Little Bel’s face flushed, and with compressed lips she turned silently to the little oaken-framed looking-glass that hung so high on the wall she could but just see her chin in it. As she slowly tied her pink bonnet strings she grew happier. In truth, she would have been a maiden hard to console if the face that looked back at her from the quaint oak leaf and acorn wreath had not comforted her inmost soul, and made her again at peace with herself. And as the mother looked on she too was comforted; and in five minutes more, when Little Bel was ready to say good-by, they flung their arms around each other, and embraced and kissed, and the daughter said, “Good-by t’ ye now, mother. Wish me well, an’ ye’ll see that I get it,—supplement an’ all,” she added slyly. And the mother said, “Good luck t’ ye, child; an’ it’s luck to them that gets ye.” That was the way quarrels always ended between Isabella McDonald and her oldest daughter.
The oldest daughter, and yet only just turned of twenty; and there were eight children younger than she, and one older.
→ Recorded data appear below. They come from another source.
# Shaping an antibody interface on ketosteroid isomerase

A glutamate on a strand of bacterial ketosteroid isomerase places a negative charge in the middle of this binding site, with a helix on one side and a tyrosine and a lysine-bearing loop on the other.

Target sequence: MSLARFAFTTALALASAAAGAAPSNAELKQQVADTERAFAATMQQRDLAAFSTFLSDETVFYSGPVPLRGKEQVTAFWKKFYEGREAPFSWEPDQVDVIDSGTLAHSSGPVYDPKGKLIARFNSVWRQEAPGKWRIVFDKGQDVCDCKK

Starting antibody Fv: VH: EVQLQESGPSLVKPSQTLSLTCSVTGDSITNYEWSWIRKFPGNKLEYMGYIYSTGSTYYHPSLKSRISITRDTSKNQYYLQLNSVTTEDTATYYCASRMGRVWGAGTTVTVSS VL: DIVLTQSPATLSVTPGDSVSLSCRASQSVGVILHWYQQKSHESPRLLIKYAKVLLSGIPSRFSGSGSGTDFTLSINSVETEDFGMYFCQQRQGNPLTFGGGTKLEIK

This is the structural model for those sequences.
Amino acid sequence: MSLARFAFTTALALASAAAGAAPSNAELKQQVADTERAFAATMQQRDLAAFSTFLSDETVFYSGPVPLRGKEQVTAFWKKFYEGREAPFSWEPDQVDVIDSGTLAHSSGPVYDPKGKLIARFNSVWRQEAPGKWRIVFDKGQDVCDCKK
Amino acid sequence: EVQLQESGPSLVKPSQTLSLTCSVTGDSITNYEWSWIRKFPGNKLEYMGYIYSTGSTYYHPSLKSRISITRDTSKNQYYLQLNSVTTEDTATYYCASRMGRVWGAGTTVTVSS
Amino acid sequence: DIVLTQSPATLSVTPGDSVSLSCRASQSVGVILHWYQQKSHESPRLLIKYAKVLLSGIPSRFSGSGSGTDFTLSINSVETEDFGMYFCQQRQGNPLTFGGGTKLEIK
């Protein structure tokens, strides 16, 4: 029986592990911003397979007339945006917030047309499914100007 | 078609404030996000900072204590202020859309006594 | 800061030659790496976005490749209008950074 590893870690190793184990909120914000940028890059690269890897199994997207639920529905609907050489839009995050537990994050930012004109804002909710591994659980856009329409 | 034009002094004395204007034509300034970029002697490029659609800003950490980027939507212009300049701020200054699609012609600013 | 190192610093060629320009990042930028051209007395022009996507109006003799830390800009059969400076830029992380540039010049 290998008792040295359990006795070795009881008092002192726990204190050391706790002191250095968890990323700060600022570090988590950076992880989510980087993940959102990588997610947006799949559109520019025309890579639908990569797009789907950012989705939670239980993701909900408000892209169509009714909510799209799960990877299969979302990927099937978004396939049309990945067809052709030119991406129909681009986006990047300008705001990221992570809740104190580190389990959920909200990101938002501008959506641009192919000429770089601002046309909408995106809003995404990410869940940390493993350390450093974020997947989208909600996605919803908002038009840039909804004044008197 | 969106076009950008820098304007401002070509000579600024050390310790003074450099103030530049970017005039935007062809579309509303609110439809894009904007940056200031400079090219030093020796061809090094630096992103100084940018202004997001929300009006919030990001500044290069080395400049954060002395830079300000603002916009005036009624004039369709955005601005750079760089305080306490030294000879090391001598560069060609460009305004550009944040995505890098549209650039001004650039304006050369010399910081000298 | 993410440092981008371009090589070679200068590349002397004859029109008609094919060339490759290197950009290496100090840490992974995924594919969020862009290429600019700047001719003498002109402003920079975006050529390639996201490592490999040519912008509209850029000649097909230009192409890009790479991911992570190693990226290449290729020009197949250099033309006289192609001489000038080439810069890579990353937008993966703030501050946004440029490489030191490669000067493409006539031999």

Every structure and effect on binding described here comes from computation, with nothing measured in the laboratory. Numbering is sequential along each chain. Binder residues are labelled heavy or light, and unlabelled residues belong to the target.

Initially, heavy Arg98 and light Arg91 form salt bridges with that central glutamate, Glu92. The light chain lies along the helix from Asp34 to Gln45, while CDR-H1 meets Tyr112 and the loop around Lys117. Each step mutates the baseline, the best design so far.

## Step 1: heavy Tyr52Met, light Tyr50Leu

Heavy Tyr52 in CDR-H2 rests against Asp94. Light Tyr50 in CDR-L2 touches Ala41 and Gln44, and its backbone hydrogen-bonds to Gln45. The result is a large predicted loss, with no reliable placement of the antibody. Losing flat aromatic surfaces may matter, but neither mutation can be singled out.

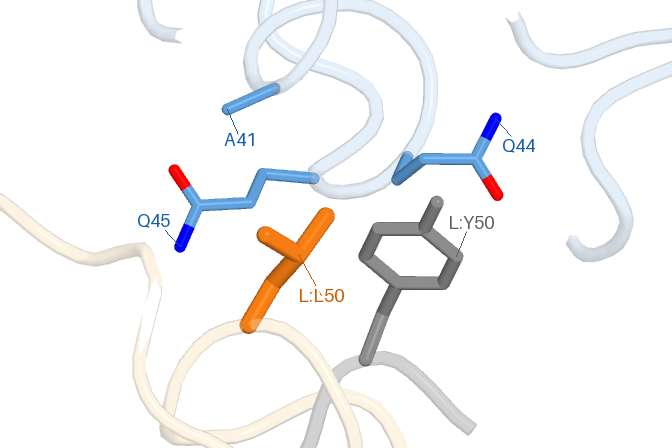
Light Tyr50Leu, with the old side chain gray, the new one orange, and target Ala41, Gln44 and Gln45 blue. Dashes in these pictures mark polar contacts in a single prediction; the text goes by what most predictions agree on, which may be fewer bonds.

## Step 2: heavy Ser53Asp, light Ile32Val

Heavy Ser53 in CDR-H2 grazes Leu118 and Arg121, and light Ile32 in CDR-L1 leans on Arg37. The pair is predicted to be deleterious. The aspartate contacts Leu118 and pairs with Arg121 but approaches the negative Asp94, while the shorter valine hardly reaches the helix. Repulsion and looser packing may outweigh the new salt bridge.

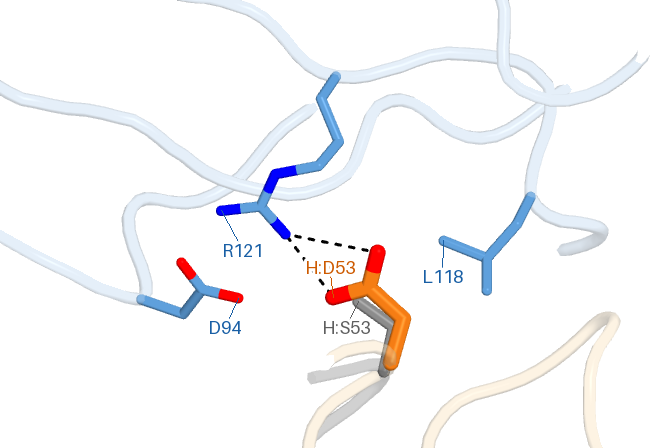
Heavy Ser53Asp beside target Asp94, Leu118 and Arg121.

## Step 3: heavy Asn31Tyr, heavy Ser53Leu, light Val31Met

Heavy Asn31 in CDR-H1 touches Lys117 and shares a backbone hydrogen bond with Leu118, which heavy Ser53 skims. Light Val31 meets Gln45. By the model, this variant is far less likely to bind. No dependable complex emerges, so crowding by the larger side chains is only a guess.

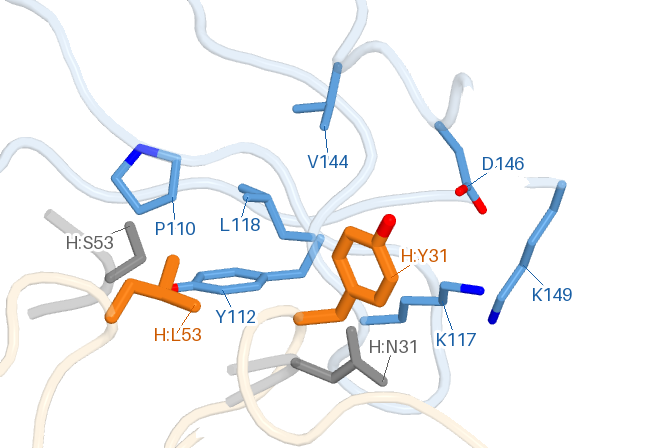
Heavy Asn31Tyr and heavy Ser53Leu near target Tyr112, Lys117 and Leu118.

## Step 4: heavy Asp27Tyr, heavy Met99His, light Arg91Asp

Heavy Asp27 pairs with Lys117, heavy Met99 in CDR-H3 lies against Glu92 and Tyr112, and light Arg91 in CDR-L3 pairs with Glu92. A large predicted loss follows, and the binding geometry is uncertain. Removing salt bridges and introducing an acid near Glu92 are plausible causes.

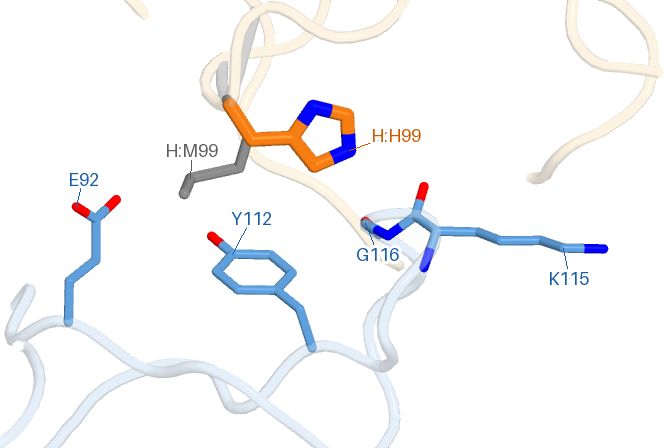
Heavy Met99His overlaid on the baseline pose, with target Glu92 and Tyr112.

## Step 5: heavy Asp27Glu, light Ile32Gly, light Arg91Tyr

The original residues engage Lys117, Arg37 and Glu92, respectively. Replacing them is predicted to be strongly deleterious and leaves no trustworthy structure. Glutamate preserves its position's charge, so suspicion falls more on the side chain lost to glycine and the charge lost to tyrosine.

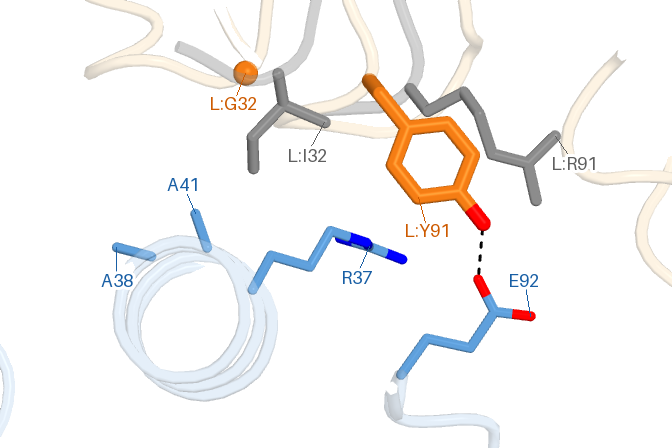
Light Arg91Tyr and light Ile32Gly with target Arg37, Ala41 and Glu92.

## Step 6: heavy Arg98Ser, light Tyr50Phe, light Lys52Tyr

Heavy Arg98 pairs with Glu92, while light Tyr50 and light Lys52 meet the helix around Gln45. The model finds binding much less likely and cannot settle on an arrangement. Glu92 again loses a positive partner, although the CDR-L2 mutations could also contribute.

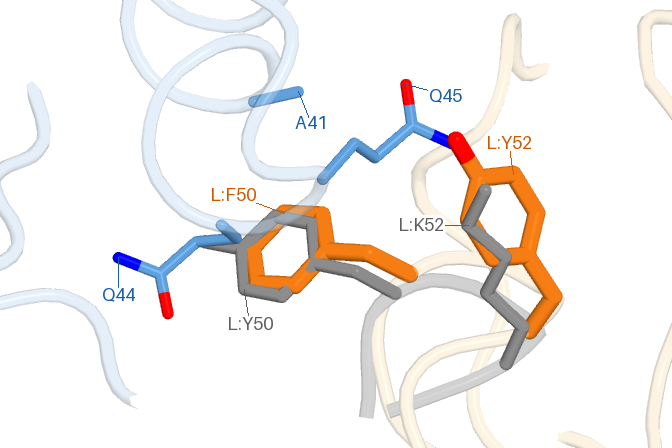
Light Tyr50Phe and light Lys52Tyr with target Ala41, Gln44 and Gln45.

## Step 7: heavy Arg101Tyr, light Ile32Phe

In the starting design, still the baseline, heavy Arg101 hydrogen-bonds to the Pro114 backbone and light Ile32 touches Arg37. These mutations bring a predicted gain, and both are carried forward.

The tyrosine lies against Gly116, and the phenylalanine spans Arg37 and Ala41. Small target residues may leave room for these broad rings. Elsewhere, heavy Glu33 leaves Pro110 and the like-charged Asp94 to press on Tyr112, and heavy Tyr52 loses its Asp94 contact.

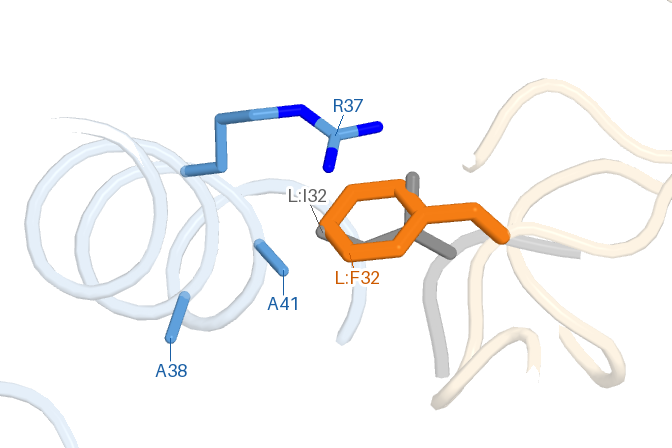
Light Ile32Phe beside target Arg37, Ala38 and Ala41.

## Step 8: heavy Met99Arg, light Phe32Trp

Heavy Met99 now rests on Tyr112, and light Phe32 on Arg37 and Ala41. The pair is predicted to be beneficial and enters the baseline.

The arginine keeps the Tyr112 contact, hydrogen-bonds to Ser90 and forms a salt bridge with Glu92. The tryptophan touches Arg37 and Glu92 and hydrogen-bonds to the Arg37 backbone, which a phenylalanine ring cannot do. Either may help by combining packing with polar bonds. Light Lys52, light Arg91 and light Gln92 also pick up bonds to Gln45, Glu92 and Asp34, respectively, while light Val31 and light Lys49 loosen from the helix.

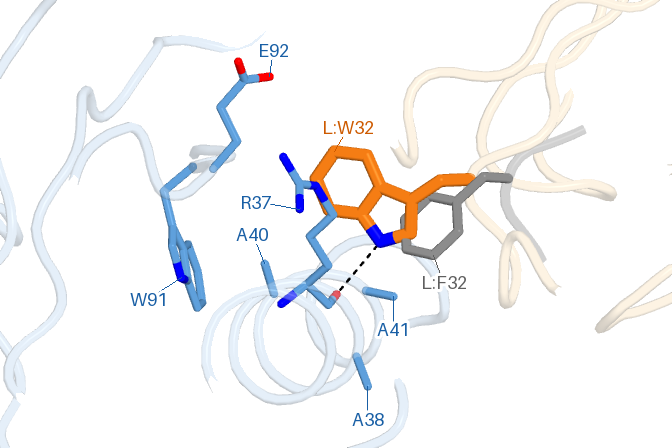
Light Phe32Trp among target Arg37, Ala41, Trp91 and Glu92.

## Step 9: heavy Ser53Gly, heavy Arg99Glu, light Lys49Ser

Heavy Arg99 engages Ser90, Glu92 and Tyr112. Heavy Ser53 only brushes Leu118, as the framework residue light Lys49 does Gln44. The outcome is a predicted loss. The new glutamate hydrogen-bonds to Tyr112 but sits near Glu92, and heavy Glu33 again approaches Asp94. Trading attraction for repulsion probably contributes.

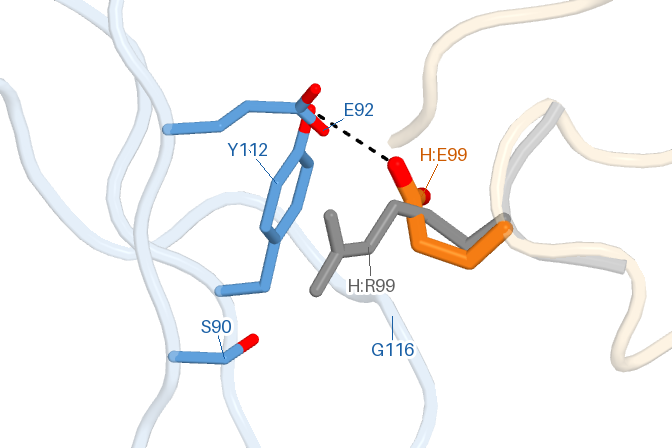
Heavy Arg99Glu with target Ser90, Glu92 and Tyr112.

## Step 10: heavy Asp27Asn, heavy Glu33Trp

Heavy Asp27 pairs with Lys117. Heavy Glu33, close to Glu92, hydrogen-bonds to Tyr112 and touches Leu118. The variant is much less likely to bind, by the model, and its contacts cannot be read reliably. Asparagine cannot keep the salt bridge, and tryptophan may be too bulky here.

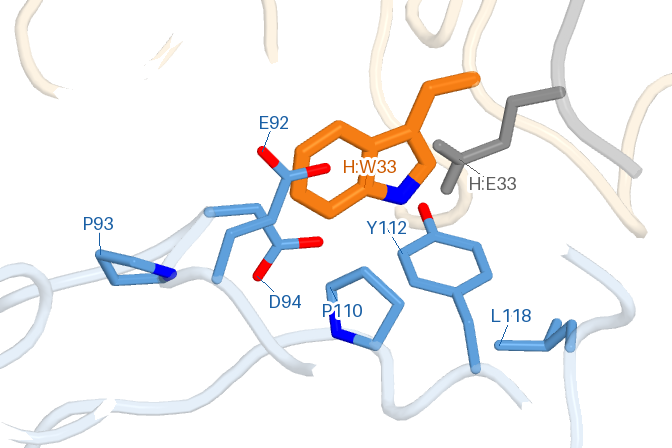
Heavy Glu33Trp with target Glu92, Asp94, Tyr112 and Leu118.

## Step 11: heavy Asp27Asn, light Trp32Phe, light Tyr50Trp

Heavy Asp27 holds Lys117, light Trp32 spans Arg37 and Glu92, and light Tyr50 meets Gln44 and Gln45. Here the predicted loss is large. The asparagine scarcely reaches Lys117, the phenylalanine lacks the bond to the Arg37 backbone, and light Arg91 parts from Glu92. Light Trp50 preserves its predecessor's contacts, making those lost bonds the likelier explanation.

This is the way among the Scotch farming-folk in Prince Edward Island. Children come tumbling into the world like rabbits in a pen, and have to scramble for a living almost as soon and as hard as the rabbits. It is a narrow life they lead, and full of hardships and deprivations, but it has its compensations. Sturdy virtues in sturdy bodies come of it,—the sort of virtue made by the straitest Calvinism, and the sort of body made out of oatmeal and milk. One might do much worse than inherit both.
It seemed but a few years ago that John McDonald had wooed and won Isabella McIntosh,—wooed her with difficulty in the bosom of her family of six brothers and five sisters, and won her triumphantly in spite of the open and contemptuous opposition of one of the five sisters. For John himself was one of seven in his father’s home, and whoever married John must go there to live, to be only a daughter in a mother-in-law’s house, and take a daughter’s share of the brunt of everything. “And nothing to be got except a living, and it was a poor living the McDonald farm gave beside the McIntosh,” the McIntosh sisters said. And, moreover: “The saint did not live that could get on with John McDonald’s mother. That was what had made him the silent fellow he was, always being told by his mother to hold his tongue and have done speaking; and a fine pepper-pot there’d be when Isabella’s hasty tongue and temper were flung into that batch!”
There was no gainsaying all this. Nevertheless, Isabella married John, went home with him into his father’s house, put her shoulder against her spoke in the family wheel, and did her best. And when, ten years later, as reward of her affectionate trust and patience, she found herself sole mistress of the McDonald farm, she did not feel herself ill paid. The old father and mother were dead, two sisters had died and two had married, and the two sons had gone to the States to seek better fortunes than were to be made on Prince Edward Island. John, as eldest son, had, according to the custom of the island, inherited the farm; and Mrs. Isabella, confronting her three still unmarried sisters, was able at last triumphantly to refute their still resentfully remembered objections to her choice of a husband.